Özel sektörde yönetimin liyakatsiz kişilere devri şirketlerin zarar edip kapanmasıyla sonuçlanır. Oysa devletlerin siyaset ve bürokraside yetersiz, yeteneksiz kişilerin eline bırakılması çoğu zaman devletin sonunu getirmez ama vatandaşların türlü acılar ve sıkıntılar çekmesine, küçük bir yandaş topluluğu zenginleşirken halkın büyük çoğunluğunun yoksulluk içinde kıvranmasına sebep olur. Bu bakımdan halkın refahı için kamu sektöründe liyakat çok daha büyük önem arz eder.
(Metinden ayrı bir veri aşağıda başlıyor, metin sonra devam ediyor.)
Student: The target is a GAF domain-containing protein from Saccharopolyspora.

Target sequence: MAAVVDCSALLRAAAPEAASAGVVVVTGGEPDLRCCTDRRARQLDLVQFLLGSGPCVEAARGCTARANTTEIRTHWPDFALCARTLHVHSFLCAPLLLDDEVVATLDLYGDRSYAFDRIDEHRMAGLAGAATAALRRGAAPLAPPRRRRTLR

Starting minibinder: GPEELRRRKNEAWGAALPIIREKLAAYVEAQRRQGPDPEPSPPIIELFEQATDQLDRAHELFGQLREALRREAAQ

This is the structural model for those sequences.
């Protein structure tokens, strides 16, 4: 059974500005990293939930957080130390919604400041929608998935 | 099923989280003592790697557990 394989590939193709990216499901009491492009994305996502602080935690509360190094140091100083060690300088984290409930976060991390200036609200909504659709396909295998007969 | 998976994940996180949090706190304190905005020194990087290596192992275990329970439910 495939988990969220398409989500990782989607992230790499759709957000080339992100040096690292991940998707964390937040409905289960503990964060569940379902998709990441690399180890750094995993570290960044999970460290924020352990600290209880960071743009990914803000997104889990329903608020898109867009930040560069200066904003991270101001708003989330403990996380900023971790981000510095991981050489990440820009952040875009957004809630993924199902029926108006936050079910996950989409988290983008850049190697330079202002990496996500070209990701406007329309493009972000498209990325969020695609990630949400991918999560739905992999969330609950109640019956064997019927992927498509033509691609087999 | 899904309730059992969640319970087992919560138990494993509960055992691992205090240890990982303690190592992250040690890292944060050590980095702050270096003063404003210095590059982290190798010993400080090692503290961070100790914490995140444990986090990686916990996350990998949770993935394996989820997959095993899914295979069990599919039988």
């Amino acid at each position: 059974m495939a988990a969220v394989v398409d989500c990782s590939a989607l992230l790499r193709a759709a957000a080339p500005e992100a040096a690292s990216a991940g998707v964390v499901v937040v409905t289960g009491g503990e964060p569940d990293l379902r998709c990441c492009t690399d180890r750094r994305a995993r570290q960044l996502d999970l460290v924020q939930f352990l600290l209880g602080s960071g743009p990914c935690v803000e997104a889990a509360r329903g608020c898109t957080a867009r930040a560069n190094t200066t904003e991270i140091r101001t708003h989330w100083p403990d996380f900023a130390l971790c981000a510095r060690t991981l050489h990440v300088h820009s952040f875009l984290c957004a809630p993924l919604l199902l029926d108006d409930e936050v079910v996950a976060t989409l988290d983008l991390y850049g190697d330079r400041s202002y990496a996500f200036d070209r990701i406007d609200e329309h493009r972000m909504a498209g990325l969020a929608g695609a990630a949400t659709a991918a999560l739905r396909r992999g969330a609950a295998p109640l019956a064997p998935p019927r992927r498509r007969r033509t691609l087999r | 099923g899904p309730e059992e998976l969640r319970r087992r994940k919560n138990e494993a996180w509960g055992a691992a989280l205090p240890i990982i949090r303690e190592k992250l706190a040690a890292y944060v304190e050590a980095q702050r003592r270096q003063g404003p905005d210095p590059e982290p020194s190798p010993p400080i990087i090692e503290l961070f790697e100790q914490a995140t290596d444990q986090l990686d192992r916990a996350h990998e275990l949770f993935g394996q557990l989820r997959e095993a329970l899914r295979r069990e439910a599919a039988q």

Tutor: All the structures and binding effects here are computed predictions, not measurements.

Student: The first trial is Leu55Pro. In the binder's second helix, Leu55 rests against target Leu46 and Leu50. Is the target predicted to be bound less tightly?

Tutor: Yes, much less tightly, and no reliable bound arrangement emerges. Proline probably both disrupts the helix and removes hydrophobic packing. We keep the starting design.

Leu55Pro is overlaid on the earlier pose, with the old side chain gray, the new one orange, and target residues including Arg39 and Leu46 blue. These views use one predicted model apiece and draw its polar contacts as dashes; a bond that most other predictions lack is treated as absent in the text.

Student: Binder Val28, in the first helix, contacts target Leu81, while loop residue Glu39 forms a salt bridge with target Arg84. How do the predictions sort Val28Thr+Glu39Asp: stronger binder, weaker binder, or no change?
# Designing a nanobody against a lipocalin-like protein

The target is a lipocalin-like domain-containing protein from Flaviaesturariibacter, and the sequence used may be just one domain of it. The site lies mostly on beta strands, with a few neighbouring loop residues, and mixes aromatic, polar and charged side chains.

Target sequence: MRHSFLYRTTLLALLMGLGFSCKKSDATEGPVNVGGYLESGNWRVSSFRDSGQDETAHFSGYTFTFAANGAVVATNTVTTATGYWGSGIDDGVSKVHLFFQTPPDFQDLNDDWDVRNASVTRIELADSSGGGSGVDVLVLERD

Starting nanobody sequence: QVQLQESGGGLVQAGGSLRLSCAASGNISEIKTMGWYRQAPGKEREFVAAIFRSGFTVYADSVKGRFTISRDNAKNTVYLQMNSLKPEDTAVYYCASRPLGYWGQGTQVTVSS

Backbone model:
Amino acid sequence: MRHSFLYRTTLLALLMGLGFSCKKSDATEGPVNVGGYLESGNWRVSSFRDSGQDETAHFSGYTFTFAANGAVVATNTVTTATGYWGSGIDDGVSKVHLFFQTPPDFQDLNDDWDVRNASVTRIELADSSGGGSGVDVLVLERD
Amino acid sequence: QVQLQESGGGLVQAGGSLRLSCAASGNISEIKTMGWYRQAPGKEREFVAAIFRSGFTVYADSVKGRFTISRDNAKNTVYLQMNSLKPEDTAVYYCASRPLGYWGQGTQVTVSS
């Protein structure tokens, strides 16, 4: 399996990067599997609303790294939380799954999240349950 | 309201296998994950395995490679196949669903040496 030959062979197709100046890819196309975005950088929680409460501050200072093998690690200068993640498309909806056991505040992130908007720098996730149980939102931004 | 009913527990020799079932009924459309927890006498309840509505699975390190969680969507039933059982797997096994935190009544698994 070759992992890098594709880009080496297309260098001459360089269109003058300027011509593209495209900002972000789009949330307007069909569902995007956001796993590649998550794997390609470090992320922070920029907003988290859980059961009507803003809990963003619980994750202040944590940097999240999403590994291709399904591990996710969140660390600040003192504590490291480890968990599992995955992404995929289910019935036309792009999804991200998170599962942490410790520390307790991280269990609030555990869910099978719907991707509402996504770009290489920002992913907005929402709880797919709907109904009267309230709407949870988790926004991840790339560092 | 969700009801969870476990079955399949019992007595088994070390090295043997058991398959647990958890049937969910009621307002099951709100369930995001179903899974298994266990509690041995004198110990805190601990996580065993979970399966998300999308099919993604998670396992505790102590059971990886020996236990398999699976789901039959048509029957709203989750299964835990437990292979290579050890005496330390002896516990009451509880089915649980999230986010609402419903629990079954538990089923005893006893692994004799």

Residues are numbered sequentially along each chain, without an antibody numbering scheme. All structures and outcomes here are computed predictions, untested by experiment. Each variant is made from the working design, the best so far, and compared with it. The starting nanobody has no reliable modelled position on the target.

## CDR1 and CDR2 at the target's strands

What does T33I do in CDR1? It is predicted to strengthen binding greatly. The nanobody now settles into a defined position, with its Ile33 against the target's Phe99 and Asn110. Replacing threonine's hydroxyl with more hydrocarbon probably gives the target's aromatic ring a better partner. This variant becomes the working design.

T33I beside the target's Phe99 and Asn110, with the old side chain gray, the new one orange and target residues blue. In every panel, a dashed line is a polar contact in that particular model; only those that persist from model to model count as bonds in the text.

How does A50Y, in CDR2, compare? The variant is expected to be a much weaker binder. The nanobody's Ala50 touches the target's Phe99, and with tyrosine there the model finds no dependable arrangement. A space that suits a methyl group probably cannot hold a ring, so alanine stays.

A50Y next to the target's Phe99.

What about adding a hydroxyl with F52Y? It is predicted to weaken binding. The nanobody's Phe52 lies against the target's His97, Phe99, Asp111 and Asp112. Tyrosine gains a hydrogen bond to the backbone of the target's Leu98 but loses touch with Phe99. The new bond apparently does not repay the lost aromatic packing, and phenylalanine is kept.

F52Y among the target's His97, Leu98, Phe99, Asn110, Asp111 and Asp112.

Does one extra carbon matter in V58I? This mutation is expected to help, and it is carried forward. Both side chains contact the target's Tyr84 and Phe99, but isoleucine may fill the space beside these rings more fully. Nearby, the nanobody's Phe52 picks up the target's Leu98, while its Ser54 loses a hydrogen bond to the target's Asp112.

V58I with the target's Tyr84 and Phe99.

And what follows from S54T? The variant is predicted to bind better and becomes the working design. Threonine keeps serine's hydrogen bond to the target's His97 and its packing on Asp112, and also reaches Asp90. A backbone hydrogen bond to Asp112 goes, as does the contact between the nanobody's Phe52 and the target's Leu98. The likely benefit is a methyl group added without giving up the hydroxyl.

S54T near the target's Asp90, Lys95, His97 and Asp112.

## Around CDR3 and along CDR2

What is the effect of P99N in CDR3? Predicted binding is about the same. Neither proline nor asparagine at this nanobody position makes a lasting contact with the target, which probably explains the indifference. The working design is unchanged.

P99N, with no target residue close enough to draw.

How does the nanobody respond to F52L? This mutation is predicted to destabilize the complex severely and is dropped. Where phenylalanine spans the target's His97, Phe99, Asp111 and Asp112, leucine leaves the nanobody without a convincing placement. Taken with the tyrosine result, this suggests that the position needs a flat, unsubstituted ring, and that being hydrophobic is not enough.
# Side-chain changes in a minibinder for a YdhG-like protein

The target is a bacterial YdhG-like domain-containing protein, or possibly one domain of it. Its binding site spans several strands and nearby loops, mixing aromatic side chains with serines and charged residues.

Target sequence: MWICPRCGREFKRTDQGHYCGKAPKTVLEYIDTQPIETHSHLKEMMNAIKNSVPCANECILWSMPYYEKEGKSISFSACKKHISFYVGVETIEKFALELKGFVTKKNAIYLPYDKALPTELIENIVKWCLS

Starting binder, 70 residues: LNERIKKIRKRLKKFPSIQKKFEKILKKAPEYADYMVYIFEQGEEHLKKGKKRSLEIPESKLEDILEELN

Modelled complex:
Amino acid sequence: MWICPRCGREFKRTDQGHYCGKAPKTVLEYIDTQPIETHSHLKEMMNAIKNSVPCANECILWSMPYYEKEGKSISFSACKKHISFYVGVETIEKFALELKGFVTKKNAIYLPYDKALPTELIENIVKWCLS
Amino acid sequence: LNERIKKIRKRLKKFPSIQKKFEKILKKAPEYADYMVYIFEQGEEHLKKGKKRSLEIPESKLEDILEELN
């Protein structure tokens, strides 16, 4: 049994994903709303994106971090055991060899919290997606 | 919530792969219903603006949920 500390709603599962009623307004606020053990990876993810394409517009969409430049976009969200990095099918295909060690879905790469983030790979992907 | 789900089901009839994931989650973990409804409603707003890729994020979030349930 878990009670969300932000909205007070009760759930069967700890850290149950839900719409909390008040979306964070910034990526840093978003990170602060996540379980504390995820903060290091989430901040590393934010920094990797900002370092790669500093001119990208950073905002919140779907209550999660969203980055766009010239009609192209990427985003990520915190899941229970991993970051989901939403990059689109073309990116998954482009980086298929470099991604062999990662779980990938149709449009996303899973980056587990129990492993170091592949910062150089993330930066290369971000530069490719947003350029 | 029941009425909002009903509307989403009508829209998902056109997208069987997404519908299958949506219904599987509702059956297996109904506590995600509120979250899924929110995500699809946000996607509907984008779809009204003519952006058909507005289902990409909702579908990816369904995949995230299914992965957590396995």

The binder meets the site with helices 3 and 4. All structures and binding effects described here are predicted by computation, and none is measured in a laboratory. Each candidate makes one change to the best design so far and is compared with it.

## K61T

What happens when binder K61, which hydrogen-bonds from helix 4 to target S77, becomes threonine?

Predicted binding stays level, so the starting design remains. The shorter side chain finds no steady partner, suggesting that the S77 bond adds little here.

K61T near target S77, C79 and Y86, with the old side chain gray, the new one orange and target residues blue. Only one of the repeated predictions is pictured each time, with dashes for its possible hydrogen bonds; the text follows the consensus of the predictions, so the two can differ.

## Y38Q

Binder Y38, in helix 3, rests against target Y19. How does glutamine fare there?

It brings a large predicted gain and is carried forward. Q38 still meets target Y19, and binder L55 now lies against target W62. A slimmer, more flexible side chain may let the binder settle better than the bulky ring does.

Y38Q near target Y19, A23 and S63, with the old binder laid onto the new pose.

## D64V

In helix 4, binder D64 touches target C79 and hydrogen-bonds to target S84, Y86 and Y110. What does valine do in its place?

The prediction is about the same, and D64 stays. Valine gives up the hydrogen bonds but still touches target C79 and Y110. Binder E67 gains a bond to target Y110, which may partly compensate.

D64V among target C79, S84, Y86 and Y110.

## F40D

Ülkede fırsat eşitliği ve adalet sağlanmaksızın liyakat tek başına yeterli olmaz. Söz gelimi parası olanlar iyi okullarda eğitim görüp iyi birer meslek sahibi, başarılı bir iş adamı ya da kamuda yetkin bir yönetici, bürokrat, sanayici olurken aynı yeteneklere hatta daha üstün yeteneklere sahip başkaları yoksulluk nedeniyle eğitim yapamıyor, din, mezhep, ırk ve bölgesel ayrımcılık nedeniyle ayrımcılığa uğruyorsa toplumda huzur sağlanamaz.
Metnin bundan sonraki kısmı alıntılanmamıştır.